Saturday, March 13, 2004
Dislocation following total hip arthroplasty (THA) can be a formidable problem, regardless of when it occurs. Researchers for Poster Exhibit P088 contend that most late dislocations are due to hyperflexion and should be treated with closed manipulation and/or surgical intervention for persistant instability.
Reseachers initially identified 92 patients from a single institution who had a dislocation after primary THA between 1972 and 2000. In 13 patients, the dislocation occurred late-between 2 and 17 years after the primary procedure.

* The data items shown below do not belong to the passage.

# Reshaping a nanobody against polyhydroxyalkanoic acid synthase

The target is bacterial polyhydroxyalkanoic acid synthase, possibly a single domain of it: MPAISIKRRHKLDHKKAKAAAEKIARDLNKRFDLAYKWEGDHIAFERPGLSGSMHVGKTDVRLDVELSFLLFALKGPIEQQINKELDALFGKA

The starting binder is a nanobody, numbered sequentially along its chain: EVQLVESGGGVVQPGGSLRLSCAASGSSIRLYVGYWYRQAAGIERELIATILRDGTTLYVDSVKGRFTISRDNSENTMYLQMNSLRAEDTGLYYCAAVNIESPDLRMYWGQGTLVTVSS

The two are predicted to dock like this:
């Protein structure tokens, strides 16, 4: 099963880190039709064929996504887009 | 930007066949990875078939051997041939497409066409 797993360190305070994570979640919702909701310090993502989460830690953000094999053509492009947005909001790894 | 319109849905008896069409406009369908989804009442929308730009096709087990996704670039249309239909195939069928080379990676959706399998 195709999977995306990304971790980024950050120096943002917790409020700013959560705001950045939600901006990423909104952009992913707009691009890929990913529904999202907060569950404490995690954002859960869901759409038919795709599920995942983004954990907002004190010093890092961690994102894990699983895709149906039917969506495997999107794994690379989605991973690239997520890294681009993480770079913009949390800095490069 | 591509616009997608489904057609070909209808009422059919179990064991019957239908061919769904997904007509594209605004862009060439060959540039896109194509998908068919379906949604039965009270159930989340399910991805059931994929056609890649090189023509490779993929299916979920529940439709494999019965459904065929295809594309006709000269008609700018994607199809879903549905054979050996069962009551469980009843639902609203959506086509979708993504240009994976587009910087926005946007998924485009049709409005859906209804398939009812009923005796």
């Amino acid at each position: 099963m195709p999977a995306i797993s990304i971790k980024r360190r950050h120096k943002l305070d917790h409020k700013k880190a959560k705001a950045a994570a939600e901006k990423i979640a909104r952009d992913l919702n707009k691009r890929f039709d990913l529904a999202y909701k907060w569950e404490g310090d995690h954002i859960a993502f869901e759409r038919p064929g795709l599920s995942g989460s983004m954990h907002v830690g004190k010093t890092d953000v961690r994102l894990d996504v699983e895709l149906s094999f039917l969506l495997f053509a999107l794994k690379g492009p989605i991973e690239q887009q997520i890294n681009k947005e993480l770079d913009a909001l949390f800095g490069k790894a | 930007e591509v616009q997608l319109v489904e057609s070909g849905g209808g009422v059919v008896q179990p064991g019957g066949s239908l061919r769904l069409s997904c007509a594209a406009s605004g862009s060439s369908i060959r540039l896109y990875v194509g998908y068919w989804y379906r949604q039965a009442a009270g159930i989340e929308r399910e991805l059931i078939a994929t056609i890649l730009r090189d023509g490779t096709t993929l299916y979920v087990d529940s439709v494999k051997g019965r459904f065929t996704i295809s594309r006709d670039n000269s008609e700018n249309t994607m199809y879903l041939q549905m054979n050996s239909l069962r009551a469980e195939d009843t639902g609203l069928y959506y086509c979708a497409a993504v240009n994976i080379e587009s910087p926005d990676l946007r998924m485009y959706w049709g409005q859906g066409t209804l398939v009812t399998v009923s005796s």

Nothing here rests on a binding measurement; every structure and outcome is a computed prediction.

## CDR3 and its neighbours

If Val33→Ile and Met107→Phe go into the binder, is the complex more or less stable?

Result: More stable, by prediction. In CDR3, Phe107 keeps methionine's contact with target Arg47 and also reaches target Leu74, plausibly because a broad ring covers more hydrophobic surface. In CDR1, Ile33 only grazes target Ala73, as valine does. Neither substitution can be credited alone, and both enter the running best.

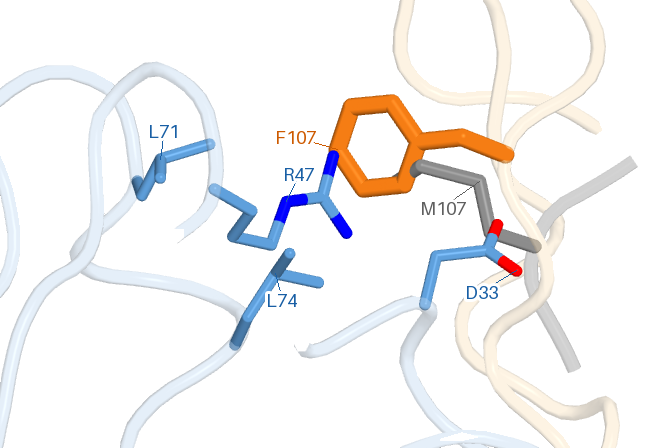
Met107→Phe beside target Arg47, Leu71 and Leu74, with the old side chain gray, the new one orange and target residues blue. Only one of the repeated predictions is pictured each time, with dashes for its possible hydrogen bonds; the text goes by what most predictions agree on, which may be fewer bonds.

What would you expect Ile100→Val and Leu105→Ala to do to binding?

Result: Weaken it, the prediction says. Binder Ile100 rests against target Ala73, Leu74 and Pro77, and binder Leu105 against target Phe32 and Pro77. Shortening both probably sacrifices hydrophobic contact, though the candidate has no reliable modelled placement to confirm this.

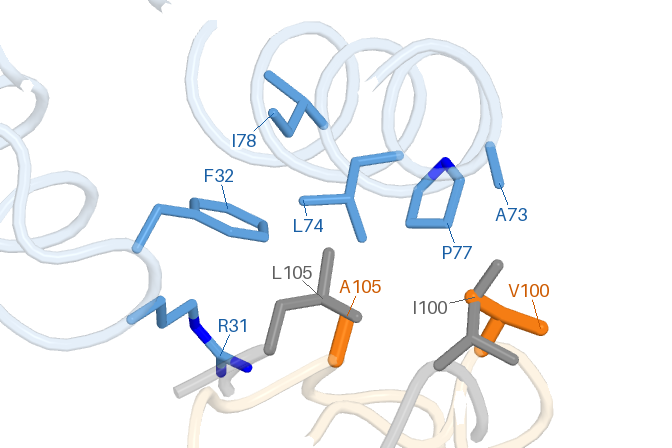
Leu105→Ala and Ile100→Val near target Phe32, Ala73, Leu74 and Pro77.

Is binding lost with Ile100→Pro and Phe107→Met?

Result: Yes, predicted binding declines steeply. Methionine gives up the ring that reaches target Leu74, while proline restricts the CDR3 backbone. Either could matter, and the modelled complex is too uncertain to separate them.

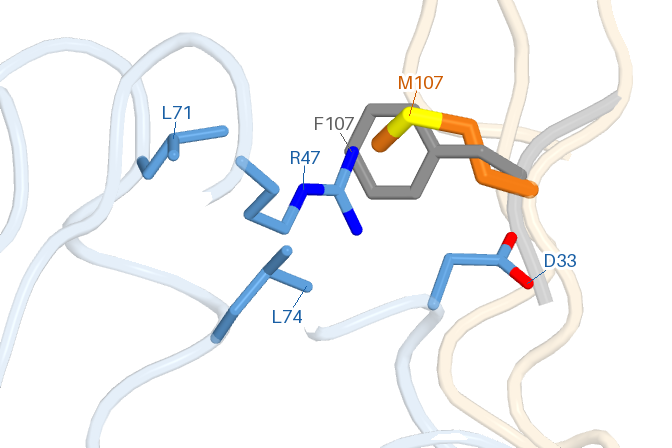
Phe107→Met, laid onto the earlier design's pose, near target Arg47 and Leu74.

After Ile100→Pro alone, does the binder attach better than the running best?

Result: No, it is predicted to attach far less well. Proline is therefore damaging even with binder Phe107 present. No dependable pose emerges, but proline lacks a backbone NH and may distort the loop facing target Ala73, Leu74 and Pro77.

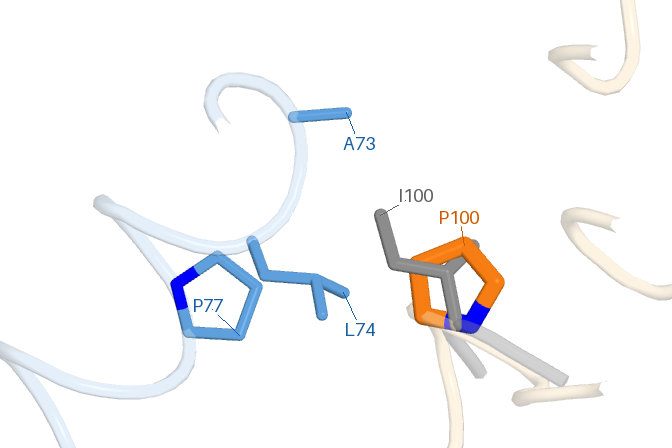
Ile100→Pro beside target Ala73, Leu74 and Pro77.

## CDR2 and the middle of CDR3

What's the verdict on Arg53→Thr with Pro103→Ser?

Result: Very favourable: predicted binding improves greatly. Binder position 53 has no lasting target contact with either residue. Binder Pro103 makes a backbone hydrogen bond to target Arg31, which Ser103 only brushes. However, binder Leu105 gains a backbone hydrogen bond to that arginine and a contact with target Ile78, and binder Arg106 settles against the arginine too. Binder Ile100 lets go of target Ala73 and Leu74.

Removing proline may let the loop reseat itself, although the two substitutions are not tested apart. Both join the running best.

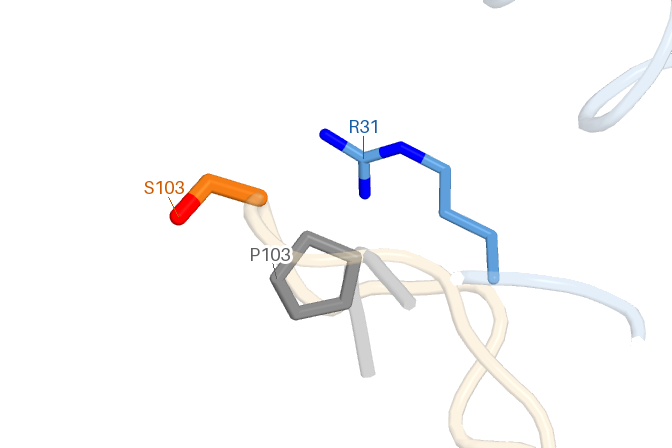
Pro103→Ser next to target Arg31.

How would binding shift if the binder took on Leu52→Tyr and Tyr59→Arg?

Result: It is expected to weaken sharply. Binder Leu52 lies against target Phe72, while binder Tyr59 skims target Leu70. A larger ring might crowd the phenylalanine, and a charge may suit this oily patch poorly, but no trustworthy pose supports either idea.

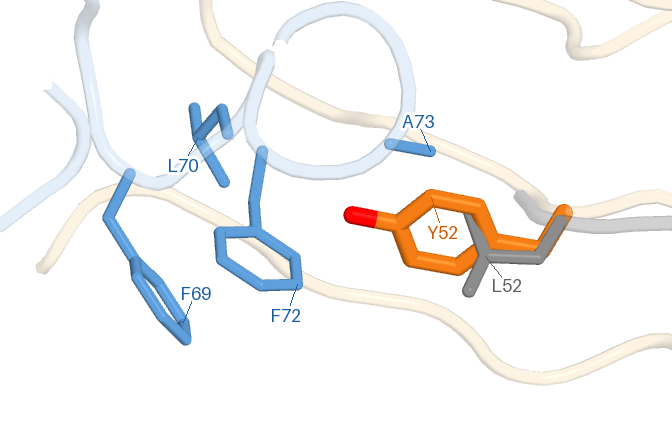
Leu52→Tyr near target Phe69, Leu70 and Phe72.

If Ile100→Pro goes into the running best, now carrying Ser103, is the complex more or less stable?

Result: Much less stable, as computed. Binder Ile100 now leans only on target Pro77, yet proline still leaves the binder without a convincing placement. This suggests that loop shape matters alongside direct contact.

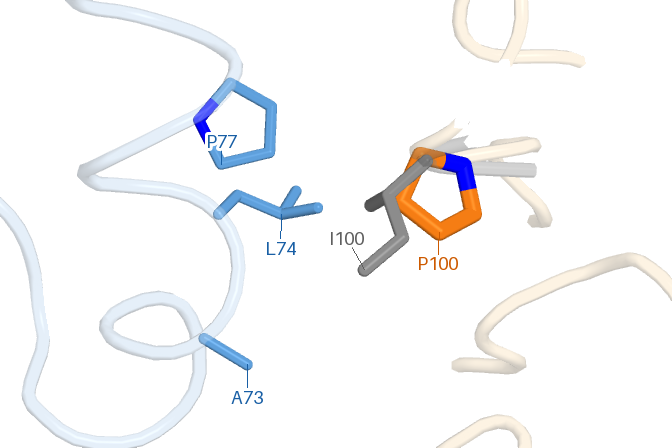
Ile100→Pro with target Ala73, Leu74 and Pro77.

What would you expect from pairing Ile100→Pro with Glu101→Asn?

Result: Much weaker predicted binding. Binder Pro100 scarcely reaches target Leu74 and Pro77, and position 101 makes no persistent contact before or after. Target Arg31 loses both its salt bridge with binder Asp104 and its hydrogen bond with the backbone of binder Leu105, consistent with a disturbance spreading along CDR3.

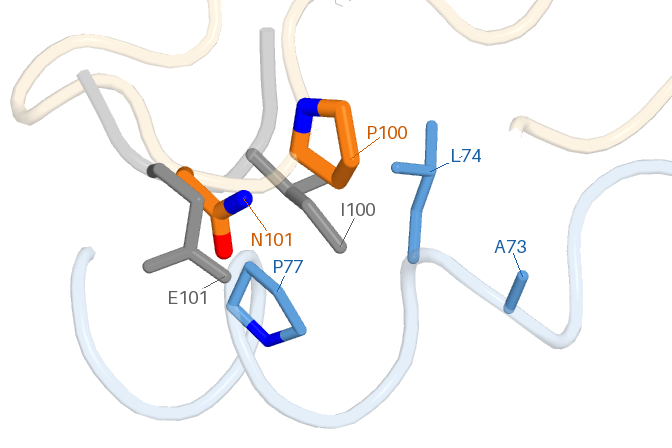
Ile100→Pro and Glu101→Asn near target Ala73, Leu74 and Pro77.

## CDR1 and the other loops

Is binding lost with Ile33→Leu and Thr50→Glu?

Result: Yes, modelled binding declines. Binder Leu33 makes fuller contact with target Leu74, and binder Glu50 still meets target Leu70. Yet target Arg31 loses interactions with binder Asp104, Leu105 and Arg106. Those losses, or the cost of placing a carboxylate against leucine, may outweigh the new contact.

The posterolateral approach to THA had been used with all patients, and the average age of the patients at dislocation was 63 years. The femoral component used in 10 patients (77 percent) had a 28-mm head; two patients (15 percent) needed components with 32-mm heads, and one patient (8 percent) had a component with a 22-mm head.
Investigators reviewed the etiology, epidemiological factors and management of these 13 patients with late dislocations. Radiographs and surgical observation were used to establish component positioning. The average follow-up was 56 months after the first dislocation (range: 28 months to 22 years). All dislocations were posterior.
The primary mechanism of dislocation was hyperflexion (10 patients). Other mechanisms included trauma, liner dislocation from the acetabular component and turning in bed. The two primary treatment options were closed reduction (seven hips, or 54 percent) and surgery to address the instability (six hips, or 46 percent). Intraoperative findings included femoral loosening, polyethylene wear, a dislocated liner and soft-tissue laxity.
Based on this data, researchers concluded that hyperflexion is the underlying cause for most late dislocations after primary THA. Gradual stretching of the periprosthetic soft tissues may play a role in eventual dislocation, but implant malposition is not a factor.
Investigators recommend closed reduction and bracing as initial management for late reductions. Surgically correctable causes such as component loosening and polyethylene wear also should be considered.
The research team consisted of Conjeevaram Maheshwer, MD, of West Lake, Ohio; Mihar Patel, MD, of New York City; and Hoang Bang and Victor Goldberg, MD, of Cleveland.